一艘快船正在朝着巴州的方向飛速航行而去。
錢明站在船頭的位置,正喋喋不休的給同行的那位周人講述着自家船隻的特點。
楊素的臉上沒有半點的不快,甚至都看不出平日裡的傲氣。
面對這位明顯有着諂媚之色的陳人,楊素表現得比他還要客氣。
“真不愧是南地!就是這麼一艘快船,便能想象南國這萬千水軍是何等的氣勢了!”
楊素笑呵呵的誇讚,如此稱讚,讓錢明更加的歡喜。
兩人一路走來,關係卻是越來越密切,錢明本以爲這個毛頭小子相處起來會有些困難,可他沒想到,這人竟與自己這般的投緣,在攀談之中,錢明驚愕的發現,這人的興趣愛好等等諸多方面,皆跟自己一模一樣!!
錢明從未想過自己竟能在周國找到知己。
索性,很多事情他也就不再隱瞞了。
“楊君,其實我主公麾下,也並非是所有人都願意歸屬大周,還有一些人,是想要歸順漢國的。”
“哦?”
“不會就是先前您提到的那個曹慶吧?”
“正是此人!”
“楊君有所不知啊,這廝本來就是個野人而已,後來僥倖被王琳看重,王琳戰敗之後,這廝又即刻翻臉,投降大陳。
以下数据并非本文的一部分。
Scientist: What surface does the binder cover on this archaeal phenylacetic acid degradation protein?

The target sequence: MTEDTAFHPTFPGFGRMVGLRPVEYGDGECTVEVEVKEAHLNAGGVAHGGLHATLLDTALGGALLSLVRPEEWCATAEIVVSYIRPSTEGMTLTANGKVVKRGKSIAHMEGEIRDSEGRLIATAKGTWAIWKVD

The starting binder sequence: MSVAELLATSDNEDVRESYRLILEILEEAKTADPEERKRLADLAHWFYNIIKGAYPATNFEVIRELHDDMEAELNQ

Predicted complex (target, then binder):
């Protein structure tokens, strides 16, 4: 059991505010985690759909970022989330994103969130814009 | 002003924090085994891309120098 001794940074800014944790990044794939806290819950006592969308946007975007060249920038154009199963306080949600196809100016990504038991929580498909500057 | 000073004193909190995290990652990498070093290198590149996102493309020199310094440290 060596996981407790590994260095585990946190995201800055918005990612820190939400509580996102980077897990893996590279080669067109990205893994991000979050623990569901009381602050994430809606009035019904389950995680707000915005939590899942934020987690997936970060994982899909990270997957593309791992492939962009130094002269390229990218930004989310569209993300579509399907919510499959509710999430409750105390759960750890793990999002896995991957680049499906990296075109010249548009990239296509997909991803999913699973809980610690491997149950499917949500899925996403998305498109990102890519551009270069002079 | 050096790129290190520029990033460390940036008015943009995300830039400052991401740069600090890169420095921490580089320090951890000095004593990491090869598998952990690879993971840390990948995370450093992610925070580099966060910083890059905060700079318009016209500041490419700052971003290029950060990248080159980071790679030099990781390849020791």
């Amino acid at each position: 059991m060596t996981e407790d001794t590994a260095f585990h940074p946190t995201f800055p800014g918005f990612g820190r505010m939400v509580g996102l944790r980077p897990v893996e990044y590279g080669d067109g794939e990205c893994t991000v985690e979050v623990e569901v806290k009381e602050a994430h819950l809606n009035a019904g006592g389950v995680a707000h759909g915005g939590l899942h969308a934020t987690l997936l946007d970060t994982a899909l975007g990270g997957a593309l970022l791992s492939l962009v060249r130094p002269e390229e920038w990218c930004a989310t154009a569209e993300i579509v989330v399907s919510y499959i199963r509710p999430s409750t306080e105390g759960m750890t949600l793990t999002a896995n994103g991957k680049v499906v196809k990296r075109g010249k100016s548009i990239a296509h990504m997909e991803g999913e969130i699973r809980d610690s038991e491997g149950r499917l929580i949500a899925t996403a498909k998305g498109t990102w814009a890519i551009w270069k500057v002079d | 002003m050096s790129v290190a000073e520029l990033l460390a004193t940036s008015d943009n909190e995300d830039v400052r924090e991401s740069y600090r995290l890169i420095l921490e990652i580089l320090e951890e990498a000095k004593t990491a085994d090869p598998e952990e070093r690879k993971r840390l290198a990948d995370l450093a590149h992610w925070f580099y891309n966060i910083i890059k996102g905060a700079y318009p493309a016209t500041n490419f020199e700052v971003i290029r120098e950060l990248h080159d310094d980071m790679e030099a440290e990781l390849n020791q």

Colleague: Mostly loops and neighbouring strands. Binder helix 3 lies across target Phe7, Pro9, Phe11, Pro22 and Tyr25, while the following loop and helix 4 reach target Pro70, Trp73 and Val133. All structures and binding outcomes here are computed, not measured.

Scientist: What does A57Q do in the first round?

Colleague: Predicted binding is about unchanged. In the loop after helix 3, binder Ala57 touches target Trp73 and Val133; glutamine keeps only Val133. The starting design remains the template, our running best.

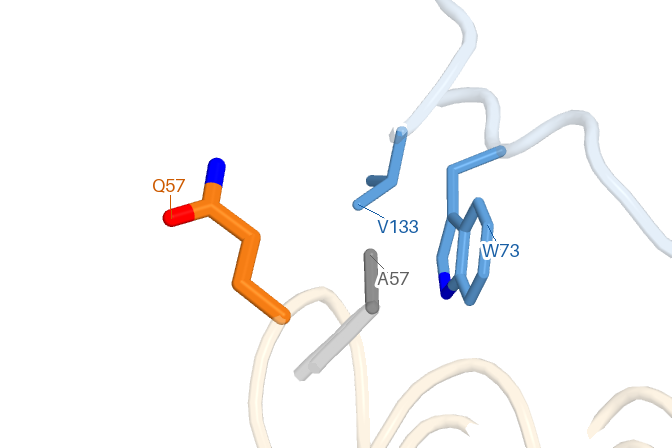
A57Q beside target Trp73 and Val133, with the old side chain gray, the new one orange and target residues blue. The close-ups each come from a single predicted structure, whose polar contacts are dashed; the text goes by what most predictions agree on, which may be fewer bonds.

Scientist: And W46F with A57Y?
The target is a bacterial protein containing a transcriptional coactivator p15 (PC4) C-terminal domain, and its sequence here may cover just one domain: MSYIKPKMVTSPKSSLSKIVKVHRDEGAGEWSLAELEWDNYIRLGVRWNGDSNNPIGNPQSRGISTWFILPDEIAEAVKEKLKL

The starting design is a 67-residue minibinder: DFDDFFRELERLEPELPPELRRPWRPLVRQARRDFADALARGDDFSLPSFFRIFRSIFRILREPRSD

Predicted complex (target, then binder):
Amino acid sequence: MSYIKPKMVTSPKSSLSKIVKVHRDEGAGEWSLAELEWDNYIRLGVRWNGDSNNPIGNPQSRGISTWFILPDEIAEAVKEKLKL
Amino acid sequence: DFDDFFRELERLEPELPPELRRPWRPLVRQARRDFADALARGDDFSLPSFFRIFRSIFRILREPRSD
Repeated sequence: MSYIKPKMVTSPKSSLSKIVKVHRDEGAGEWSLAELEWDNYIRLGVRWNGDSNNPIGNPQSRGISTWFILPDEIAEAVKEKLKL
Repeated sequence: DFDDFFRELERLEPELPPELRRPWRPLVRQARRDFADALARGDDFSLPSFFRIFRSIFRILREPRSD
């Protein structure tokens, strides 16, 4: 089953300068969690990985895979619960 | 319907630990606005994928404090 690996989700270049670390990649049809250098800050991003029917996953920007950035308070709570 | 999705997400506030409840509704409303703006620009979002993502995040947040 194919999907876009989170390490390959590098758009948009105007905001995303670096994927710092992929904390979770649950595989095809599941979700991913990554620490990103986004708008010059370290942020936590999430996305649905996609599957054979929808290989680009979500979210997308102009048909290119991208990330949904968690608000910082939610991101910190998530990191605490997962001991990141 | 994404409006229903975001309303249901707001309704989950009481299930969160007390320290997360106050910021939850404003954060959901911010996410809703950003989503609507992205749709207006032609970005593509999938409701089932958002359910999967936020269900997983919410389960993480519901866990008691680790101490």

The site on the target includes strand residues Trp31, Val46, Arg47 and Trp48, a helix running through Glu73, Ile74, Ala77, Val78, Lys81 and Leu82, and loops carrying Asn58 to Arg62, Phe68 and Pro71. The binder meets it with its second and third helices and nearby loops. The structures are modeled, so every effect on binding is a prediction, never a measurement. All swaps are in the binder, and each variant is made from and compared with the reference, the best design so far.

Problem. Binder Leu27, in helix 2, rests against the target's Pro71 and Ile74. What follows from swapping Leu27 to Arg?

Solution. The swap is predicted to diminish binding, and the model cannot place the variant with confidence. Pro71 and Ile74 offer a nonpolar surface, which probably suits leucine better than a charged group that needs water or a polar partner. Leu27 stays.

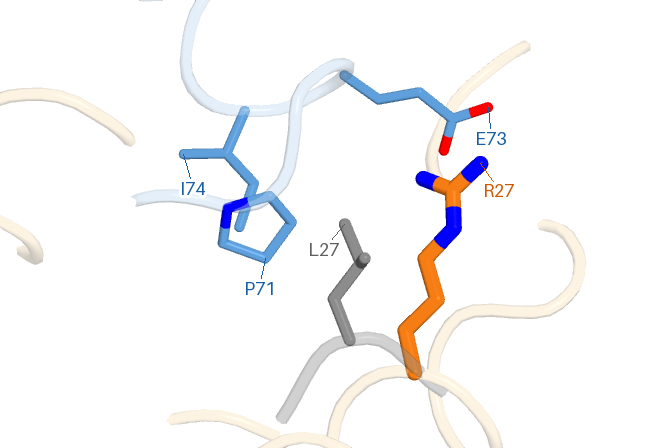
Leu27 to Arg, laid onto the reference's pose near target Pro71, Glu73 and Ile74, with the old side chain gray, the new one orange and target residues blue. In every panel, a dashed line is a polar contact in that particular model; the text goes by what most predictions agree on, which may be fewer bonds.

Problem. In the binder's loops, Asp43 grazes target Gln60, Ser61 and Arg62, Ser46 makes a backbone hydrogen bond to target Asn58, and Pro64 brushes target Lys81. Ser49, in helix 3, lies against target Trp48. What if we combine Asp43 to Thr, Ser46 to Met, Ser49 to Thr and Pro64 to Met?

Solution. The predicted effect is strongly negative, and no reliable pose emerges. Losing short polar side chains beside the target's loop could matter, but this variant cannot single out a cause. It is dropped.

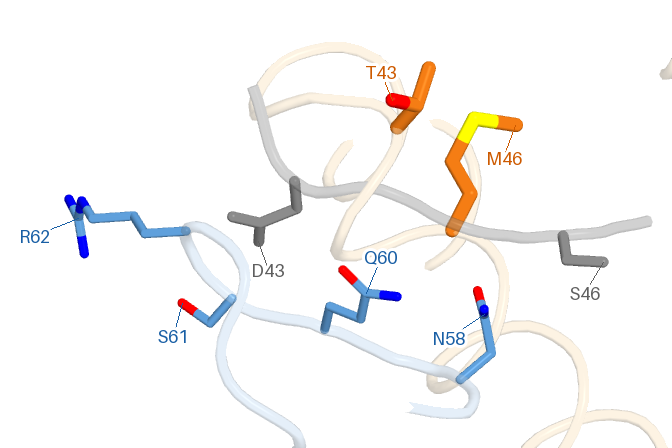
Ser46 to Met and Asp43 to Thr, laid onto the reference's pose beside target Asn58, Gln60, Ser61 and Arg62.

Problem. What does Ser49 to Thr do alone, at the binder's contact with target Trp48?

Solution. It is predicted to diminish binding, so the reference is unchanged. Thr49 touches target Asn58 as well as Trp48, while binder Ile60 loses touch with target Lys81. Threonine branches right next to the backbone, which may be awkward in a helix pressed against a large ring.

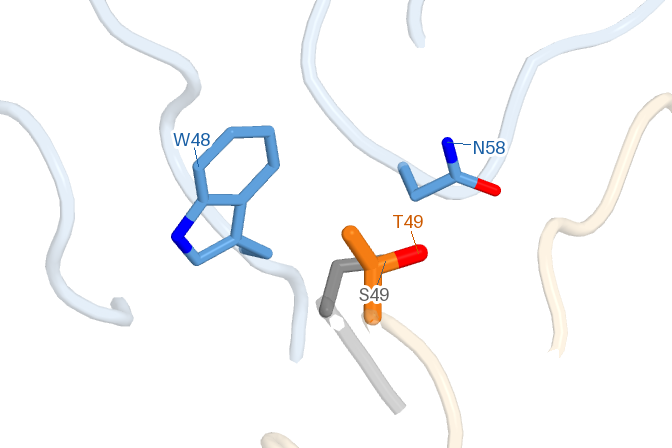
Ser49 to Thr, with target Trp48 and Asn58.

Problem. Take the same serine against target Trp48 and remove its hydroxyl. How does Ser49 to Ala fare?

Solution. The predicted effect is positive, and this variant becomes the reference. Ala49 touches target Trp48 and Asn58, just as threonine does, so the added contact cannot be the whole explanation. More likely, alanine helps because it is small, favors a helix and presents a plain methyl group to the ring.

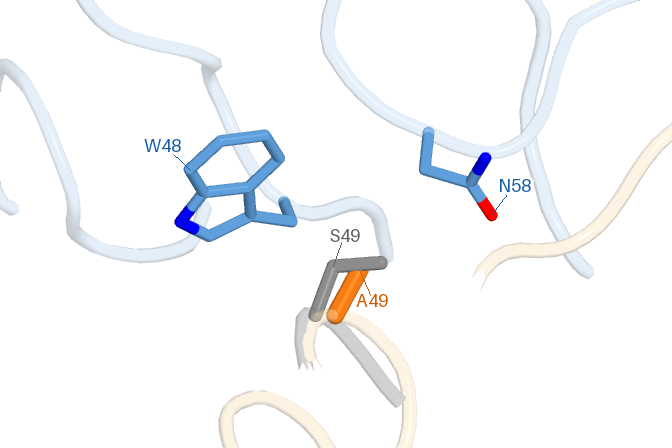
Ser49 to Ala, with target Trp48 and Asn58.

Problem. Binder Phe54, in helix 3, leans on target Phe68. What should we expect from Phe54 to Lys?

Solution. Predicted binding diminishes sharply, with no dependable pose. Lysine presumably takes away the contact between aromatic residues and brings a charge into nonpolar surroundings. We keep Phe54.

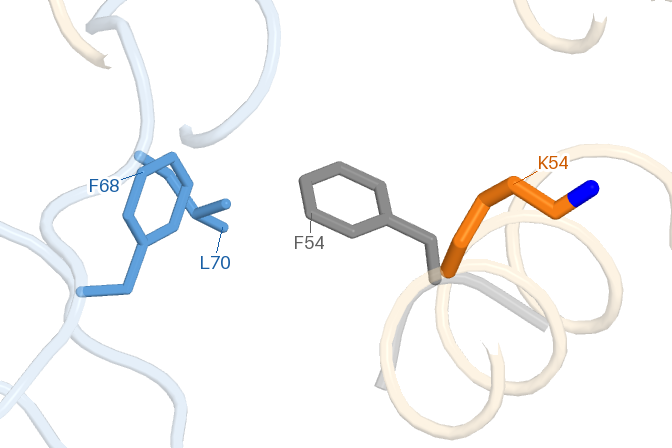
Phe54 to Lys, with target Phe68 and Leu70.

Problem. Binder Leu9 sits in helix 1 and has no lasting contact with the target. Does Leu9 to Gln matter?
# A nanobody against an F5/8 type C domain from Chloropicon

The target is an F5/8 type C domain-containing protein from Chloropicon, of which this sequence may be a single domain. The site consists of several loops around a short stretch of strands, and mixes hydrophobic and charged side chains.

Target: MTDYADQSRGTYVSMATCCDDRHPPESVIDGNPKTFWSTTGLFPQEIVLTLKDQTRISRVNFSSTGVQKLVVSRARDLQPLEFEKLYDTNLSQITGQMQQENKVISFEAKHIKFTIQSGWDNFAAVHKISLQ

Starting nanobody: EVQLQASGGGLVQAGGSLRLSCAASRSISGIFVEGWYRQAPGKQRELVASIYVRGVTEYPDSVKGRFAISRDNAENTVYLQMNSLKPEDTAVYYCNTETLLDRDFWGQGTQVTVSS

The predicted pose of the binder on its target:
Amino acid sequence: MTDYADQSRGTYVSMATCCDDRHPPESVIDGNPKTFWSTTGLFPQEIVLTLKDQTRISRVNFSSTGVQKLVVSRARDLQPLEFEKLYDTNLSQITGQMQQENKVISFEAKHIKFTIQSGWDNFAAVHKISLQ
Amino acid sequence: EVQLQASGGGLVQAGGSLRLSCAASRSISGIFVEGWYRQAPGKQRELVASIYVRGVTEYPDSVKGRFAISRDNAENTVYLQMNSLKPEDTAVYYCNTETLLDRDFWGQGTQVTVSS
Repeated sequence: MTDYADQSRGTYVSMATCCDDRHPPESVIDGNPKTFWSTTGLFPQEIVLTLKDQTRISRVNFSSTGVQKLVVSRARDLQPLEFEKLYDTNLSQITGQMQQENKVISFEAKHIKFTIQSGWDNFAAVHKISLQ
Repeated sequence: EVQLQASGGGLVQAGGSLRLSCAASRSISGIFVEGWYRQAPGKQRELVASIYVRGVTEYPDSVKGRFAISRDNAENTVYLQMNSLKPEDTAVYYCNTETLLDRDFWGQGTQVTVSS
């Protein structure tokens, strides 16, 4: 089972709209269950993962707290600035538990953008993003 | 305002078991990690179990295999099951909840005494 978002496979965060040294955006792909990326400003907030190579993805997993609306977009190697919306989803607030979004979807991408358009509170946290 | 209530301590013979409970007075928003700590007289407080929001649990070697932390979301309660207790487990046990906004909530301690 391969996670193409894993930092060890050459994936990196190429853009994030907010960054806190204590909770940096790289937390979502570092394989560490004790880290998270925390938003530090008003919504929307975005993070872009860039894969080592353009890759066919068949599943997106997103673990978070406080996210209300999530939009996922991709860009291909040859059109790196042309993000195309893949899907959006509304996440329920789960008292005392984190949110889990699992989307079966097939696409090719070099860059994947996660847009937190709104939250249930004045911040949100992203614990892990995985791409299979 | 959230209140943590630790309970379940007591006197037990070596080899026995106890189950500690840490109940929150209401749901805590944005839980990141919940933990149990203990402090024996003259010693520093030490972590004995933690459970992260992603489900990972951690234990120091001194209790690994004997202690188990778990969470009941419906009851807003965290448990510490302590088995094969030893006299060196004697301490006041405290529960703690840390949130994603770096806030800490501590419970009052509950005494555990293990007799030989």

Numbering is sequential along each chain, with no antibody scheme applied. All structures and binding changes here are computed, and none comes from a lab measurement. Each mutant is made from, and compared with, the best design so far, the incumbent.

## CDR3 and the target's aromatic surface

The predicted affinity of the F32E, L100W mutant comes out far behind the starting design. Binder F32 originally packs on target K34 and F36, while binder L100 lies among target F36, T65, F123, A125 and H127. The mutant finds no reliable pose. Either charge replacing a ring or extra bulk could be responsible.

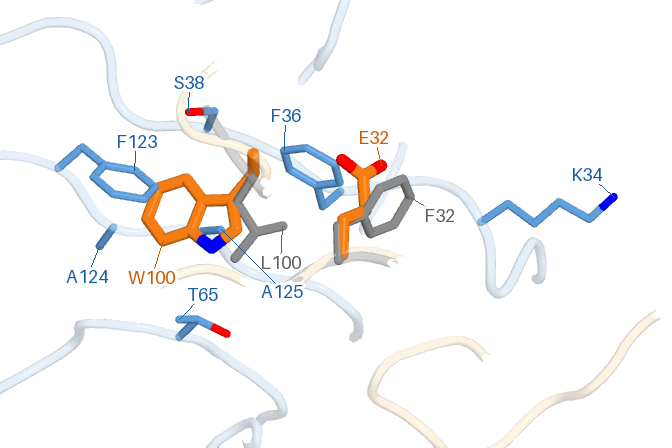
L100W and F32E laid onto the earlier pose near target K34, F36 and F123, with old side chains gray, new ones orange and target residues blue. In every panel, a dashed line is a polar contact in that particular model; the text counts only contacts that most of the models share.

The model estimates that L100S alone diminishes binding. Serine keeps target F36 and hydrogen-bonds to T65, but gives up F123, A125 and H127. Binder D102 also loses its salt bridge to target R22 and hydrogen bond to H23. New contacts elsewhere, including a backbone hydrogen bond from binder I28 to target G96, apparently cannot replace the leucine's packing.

”
“主公竟被這樣的小人所哄騙,年年爲他上表進功,他一個野人出身,被擒投降的下賤官,竟敢在我們面前耀武揚威的,我烏程錢氏,算不上豪門,那也是代代有經書相傳,過去跟隨武皇帝開國建業,難道還不如他嘛?”
錢明越說越氣,楊素聽了,也是同樣惱怒。
“難怪會勸說華公去投奔漢國,果真是小人!”
“您且放心吧,他自會有報應的!”
錢明大喜過望。
樑國距離華皎所在的大營非常的近。
華皎因爲步騎不足,故而直接領着水軍來到了白螺澤一帶,他準備從這裡發兵各地,儘快收復更多的地區爲自己效力。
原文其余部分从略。